» Record extracts:
****
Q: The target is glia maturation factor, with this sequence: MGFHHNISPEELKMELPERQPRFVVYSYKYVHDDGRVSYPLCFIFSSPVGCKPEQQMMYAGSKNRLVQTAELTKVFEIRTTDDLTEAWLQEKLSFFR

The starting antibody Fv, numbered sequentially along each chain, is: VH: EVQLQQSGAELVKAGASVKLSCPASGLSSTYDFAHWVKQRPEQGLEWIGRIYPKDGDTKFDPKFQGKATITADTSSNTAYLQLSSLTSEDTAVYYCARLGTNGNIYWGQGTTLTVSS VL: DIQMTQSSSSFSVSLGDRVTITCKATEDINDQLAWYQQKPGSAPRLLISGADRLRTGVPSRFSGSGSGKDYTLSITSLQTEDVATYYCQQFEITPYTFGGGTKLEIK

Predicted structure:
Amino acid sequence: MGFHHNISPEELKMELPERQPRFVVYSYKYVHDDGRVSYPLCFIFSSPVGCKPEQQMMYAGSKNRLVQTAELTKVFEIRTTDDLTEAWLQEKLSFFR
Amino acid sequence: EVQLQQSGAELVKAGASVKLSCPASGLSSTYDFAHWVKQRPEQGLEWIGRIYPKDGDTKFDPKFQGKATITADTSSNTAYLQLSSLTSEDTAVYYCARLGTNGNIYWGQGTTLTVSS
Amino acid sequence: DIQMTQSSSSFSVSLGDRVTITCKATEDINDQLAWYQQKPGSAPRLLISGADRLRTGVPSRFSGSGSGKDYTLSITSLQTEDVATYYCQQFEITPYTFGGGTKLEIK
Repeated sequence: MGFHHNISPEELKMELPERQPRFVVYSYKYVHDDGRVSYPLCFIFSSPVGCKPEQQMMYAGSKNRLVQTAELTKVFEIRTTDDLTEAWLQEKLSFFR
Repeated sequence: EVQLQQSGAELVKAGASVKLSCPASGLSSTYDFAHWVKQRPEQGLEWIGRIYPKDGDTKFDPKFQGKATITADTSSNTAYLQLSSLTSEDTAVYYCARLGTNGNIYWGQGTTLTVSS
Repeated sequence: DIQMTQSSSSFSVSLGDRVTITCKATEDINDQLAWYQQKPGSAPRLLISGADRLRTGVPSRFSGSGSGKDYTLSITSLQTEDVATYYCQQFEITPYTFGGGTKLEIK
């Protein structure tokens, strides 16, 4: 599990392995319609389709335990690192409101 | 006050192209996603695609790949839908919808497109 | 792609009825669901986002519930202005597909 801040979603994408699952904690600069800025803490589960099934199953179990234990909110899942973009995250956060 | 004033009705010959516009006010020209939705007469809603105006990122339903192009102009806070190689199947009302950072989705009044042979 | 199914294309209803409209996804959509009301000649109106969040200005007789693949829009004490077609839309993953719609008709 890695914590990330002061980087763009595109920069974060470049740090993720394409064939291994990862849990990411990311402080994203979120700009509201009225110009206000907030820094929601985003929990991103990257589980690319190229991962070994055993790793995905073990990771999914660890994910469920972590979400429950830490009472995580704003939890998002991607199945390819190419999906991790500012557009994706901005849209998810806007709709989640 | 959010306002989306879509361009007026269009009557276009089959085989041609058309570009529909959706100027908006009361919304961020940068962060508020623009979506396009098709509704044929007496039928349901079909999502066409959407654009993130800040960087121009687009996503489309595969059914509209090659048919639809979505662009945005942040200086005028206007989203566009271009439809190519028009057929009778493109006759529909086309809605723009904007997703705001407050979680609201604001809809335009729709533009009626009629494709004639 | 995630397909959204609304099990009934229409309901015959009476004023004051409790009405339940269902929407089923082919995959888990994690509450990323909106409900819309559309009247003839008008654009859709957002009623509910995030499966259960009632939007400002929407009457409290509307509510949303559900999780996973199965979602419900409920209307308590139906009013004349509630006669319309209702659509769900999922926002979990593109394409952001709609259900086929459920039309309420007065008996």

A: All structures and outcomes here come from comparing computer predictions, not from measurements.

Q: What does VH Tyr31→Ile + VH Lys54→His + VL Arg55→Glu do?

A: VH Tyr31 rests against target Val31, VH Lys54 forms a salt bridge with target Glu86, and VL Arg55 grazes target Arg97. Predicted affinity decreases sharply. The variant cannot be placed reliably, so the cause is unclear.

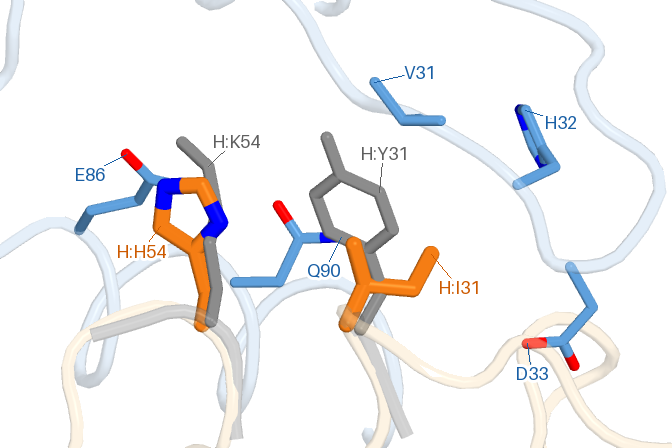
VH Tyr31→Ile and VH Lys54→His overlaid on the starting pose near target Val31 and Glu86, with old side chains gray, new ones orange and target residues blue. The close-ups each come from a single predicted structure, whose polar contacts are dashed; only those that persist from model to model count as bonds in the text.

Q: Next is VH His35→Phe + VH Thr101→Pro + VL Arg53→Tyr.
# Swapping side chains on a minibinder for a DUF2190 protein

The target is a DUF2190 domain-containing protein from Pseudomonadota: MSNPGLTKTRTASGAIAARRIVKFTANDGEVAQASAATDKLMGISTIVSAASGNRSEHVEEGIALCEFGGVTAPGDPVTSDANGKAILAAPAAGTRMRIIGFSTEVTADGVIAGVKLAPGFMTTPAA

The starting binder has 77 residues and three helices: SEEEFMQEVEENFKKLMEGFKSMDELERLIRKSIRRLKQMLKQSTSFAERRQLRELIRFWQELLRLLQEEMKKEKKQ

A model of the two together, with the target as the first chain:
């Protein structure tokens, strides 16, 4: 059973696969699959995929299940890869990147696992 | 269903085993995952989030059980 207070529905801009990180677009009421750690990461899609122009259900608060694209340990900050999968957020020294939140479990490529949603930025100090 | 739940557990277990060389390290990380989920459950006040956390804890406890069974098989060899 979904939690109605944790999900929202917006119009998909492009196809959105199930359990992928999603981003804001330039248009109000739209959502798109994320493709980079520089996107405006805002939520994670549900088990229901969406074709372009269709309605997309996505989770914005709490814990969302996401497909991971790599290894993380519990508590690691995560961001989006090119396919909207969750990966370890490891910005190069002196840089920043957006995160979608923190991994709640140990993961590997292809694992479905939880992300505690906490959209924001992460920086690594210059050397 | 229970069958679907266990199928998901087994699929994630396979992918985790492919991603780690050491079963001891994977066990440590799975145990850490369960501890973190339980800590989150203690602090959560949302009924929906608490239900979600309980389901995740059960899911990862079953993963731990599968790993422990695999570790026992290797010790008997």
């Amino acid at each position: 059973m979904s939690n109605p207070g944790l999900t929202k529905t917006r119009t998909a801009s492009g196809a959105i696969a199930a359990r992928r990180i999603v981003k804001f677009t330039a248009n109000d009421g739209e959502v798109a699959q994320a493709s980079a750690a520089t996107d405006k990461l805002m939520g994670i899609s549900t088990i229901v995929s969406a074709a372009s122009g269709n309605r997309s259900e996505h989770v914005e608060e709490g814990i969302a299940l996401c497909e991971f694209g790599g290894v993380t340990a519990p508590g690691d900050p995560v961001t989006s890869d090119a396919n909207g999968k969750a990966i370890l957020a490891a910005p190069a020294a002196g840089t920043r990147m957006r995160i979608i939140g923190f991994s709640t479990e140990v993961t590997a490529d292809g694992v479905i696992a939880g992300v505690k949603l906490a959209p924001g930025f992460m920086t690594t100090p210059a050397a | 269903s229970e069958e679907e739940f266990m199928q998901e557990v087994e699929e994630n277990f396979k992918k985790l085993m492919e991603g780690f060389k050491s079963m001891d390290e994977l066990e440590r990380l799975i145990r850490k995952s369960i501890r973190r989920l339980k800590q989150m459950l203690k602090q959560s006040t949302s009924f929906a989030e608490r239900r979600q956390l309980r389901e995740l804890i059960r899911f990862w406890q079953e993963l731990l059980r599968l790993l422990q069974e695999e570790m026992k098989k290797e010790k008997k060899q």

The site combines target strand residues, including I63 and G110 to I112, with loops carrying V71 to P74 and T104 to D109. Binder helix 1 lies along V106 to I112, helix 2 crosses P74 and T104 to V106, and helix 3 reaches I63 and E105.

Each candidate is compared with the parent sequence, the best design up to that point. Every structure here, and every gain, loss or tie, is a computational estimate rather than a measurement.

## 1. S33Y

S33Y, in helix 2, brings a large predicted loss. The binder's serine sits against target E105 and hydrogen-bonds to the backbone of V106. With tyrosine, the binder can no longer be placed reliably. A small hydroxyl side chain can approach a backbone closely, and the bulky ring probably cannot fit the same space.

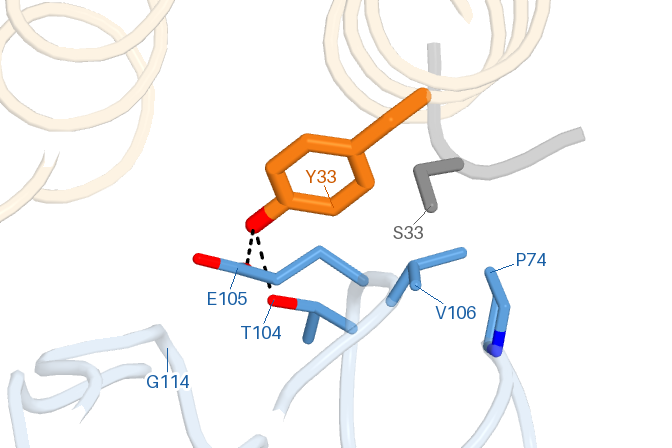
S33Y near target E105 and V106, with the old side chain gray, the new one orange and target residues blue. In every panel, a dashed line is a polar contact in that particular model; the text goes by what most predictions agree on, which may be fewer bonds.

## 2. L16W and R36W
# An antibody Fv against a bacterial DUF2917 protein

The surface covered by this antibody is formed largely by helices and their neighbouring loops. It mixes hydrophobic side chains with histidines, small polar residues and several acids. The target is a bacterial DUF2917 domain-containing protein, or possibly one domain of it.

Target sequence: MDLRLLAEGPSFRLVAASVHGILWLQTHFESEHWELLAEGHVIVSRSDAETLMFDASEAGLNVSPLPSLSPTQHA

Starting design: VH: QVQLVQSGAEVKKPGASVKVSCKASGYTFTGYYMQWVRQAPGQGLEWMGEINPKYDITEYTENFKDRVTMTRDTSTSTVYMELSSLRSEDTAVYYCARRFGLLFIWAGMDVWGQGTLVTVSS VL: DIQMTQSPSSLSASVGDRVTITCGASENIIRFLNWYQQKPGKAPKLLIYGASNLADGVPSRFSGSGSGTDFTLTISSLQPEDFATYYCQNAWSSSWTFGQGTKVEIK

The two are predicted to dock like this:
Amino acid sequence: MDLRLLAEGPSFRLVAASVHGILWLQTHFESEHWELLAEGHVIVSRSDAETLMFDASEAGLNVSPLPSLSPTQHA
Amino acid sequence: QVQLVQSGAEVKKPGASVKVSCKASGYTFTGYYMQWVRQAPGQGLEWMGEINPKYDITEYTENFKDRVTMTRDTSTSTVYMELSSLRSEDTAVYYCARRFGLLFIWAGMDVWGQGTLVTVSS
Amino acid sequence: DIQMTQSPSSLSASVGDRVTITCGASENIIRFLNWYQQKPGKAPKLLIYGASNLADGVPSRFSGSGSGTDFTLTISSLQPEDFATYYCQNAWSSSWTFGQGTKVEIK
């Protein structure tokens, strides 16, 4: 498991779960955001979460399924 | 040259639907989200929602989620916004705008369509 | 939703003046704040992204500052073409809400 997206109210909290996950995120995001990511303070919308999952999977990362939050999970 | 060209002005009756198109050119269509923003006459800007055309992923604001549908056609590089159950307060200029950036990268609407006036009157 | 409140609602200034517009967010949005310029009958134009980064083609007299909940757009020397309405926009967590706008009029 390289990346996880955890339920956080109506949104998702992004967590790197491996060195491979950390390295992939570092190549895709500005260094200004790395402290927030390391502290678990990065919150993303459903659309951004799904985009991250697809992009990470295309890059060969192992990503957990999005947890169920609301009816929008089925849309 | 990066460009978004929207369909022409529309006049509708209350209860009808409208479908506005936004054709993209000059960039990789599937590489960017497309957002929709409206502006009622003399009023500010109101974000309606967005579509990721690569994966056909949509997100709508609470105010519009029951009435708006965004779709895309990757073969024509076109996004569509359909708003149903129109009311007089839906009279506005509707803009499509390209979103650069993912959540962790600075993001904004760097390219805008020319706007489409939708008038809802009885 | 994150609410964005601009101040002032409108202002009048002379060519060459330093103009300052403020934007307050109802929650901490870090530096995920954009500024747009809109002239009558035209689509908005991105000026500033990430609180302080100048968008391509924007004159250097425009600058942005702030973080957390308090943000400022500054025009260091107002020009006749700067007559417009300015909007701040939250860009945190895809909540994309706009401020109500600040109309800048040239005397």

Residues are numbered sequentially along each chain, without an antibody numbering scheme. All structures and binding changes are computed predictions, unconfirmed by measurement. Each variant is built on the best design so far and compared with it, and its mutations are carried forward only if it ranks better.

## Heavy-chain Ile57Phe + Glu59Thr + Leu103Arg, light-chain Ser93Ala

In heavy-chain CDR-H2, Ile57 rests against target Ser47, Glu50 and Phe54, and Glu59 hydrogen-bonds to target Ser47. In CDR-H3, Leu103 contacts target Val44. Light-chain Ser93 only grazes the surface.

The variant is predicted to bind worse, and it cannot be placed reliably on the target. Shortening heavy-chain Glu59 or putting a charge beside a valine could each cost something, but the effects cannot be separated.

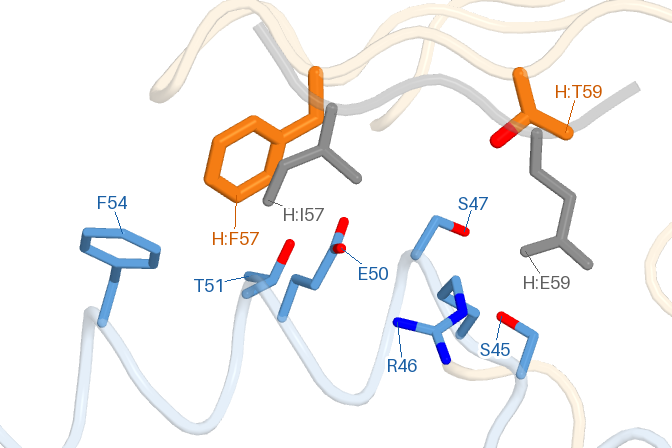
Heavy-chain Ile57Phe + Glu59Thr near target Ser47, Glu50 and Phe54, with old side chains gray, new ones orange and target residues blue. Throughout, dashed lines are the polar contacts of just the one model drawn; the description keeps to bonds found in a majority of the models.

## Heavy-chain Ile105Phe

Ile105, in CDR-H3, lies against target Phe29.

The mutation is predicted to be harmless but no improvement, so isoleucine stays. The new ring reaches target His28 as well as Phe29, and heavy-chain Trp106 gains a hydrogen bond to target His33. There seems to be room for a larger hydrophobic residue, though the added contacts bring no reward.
****
Everything above from the line with "# Swapping side" to the line with "A model of the", both included, must be repeated exactly, and nothing outside that range.

» Solution for this exercise:
# Swapping side chains on a minibinder for a DUF2190 protein

The target is a DUF2190 domain-containing protein from Pseudomonadota: MSNPGLTKTRTASGAIAARRIVKFTANDGEVAQASAATDKLMGISTIVSAASGNRSEHVEEGIALCEFGGVTAPGDPVTSDANGKAILAAPAAGTRMRIIGFSTEVTADGVIAGVKLAPGFMTTPAA

The starting binder has 77 residues and three helices: SEEEFMQEVEENFKKLMEGFKSMDELERLIRKSIRRLKQMLKQSTSFAERRQLRELIRFWQELLRLLQEEMKKEKKQ

A model of the two together, with the target as the first chain:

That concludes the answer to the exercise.